* **WHAT IS NEEDED**
For each line in the records that contains "cluster", make a copy.

□ □ □ □ □

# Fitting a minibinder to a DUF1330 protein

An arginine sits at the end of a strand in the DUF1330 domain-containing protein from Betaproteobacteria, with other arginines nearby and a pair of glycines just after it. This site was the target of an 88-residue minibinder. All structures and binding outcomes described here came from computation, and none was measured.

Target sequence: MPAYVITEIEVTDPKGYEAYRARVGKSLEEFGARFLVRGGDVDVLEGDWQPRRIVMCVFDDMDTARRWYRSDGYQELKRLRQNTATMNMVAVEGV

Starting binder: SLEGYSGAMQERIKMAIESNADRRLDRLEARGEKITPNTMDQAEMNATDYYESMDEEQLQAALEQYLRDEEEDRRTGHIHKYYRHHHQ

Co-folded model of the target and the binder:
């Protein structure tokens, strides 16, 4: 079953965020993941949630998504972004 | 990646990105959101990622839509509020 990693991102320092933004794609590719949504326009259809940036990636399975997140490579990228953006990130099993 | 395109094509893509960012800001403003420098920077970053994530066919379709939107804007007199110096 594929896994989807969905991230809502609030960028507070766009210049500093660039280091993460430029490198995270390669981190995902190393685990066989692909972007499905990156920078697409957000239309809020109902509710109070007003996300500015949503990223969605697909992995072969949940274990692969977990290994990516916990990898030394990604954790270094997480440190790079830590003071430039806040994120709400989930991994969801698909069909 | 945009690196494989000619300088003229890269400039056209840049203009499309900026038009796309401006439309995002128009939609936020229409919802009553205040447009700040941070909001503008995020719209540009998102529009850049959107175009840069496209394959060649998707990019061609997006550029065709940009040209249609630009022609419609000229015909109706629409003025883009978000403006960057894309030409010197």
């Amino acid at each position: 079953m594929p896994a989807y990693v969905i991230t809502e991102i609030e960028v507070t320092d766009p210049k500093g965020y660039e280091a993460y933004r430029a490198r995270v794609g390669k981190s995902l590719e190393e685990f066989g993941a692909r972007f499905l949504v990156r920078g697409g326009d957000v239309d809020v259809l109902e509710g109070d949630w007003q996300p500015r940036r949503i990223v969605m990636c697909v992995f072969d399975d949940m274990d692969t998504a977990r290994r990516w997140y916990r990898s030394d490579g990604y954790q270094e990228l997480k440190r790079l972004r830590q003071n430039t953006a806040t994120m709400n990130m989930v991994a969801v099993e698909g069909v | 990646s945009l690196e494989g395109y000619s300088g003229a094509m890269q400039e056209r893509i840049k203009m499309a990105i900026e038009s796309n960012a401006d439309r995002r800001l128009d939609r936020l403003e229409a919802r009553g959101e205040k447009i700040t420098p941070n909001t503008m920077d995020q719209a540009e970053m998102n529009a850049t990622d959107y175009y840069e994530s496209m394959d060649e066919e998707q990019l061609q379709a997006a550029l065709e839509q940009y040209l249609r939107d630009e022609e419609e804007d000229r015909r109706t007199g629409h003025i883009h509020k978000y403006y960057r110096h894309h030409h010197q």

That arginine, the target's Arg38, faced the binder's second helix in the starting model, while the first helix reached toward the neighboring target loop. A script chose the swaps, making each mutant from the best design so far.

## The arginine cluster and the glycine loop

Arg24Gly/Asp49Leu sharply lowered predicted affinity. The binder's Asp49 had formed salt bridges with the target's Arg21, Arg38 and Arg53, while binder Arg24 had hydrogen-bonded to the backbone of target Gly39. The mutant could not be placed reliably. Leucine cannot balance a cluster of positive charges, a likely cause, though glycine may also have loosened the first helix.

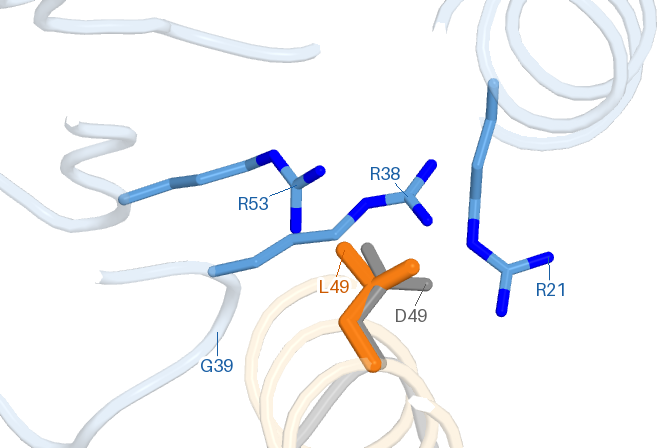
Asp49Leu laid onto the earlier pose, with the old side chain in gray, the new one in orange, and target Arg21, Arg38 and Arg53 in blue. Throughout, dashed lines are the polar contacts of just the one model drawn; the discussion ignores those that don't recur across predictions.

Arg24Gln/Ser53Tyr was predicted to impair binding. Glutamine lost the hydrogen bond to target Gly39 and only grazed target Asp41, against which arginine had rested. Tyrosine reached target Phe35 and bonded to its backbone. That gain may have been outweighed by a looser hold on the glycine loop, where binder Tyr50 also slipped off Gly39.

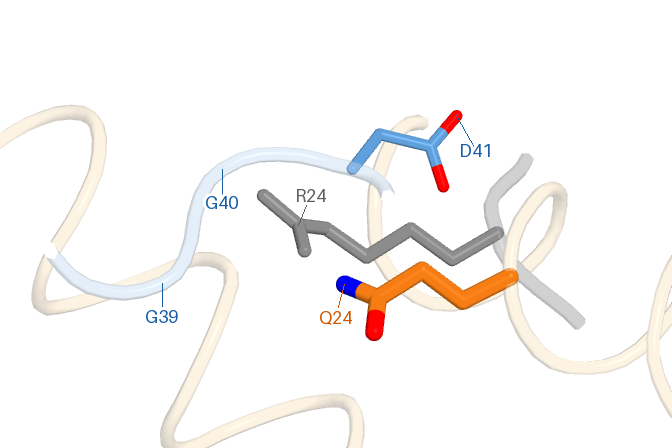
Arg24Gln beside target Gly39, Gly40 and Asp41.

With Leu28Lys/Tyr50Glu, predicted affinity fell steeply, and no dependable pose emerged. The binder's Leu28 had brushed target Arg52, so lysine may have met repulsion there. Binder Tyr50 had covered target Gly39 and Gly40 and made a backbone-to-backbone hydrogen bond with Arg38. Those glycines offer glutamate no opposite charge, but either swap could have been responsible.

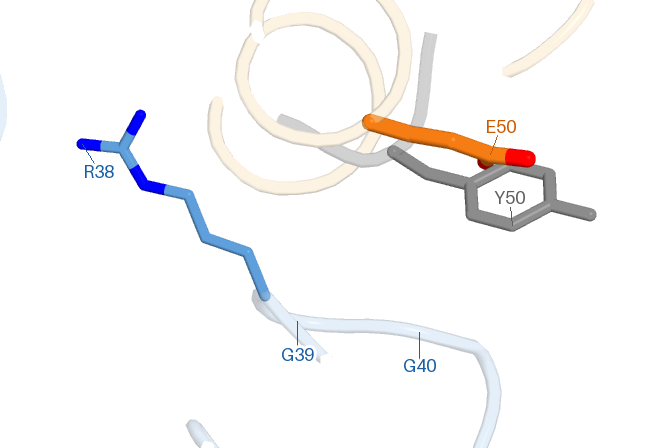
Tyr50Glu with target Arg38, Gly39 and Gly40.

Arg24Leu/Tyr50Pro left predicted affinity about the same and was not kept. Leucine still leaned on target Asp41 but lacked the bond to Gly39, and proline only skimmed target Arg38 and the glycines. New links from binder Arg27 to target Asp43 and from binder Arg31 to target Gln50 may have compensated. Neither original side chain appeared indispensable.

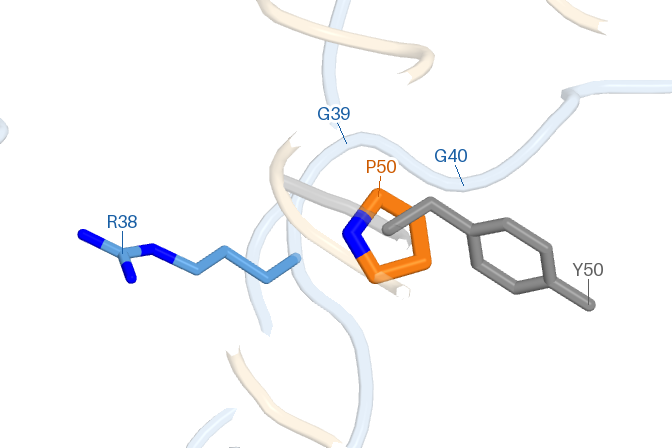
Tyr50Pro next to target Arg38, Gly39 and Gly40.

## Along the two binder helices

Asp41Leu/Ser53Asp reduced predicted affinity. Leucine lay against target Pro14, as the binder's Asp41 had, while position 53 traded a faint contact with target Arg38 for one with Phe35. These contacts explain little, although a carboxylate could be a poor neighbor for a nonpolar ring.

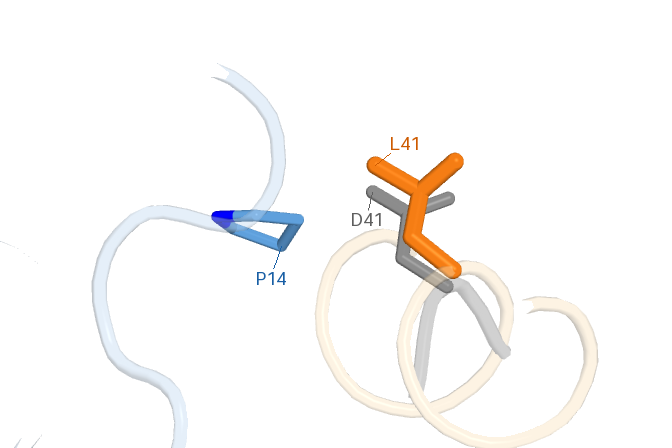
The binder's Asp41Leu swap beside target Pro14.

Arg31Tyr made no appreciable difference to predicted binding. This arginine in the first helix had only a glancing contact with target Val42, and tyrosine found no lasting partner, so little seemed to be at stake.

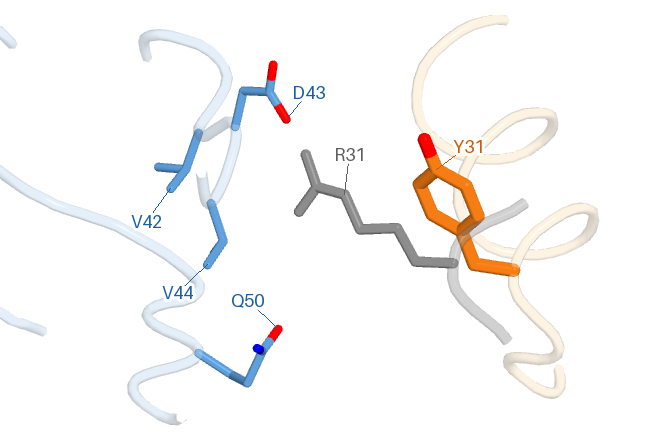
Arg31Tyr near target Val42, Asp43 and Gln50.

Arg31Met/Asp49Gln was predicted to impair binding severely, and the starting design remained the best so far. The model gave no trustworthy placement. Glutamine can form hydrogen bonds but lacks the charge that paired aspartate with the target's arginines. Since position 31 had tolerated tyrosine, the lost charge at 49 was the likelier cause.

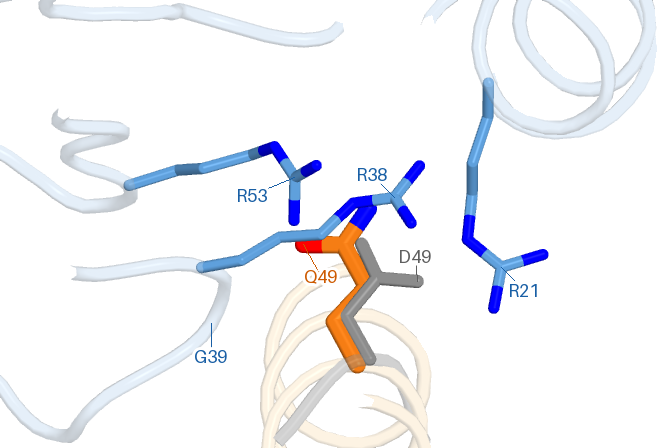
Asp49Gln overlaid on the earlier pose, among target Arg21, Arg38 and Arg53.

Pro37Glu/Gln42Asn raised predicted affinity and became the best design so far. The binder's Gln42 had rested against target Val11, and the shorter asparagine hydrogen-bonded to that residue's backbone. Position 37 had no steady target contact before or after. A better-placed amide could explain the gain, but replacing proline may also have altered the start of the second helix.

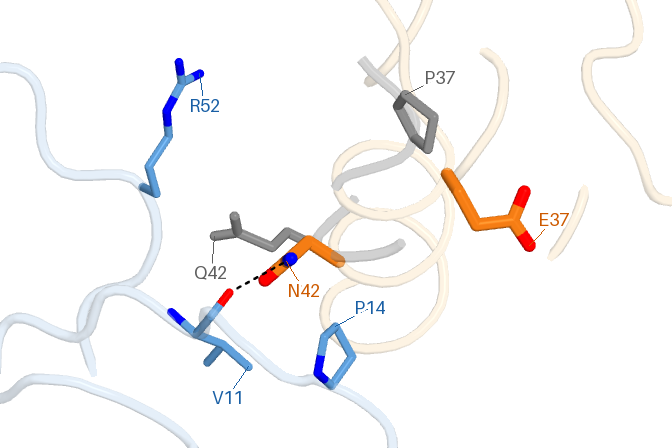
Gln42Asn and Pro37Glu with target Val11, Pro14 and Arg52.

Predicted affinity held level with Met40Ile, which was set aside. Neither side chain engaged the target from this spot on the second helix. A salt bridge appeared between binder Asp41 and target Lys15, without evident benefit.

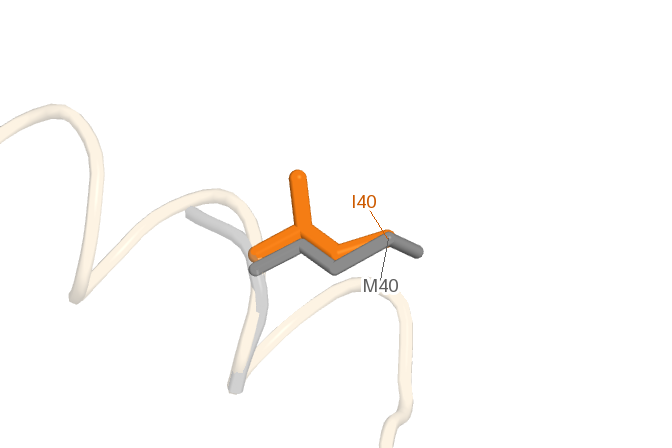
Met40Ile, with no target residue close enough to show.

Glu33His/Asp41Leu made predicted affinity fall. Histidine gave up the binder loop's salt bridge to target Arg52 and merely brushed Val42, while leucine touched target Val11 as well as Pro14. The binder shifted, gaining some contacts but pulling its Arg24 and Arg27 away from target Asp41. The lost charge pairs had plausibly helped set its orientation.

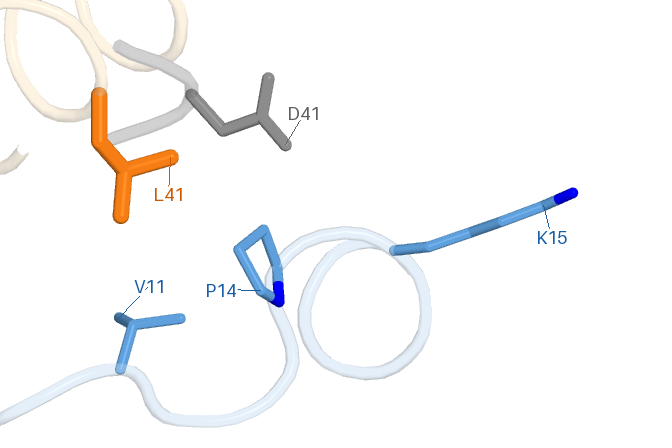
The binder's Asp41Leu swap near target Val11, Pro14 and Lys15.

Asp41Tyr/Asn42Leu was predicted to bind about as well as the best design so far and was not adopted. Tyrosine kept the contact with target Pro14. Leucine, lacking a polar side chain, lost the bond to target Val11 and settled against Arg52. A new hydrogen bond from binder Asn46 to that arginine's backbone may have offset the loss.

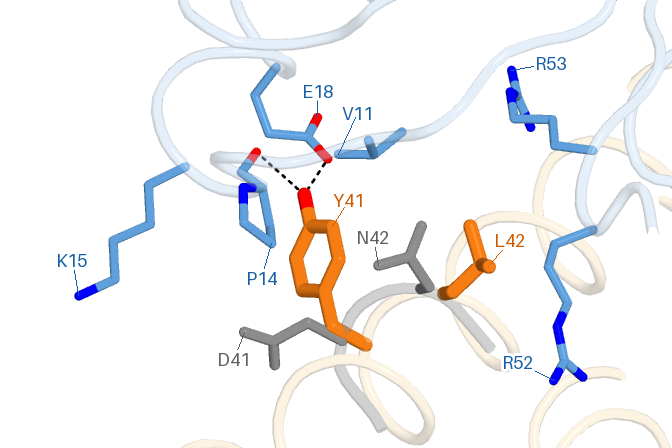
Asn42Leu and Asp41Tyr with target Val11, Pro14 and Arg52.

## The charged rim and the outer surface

□ □ □ □ □

* **TASK SOLUTION**
## The arginine cluster and the glycine loop
Arg24Gly/Asp49Leu sharply lowered predicted affinity. The binder's Asp49 had formed salt bridges with the target's Arg21, Arg38 and Arg53, while binder Arg24 had hydrogen-bonded to the backbone of target Gly39. The mutant could not be placed reliably. Leucine cannot balance a cluster of positive charges, a likely cause, though glycine may also have loosened the first helix.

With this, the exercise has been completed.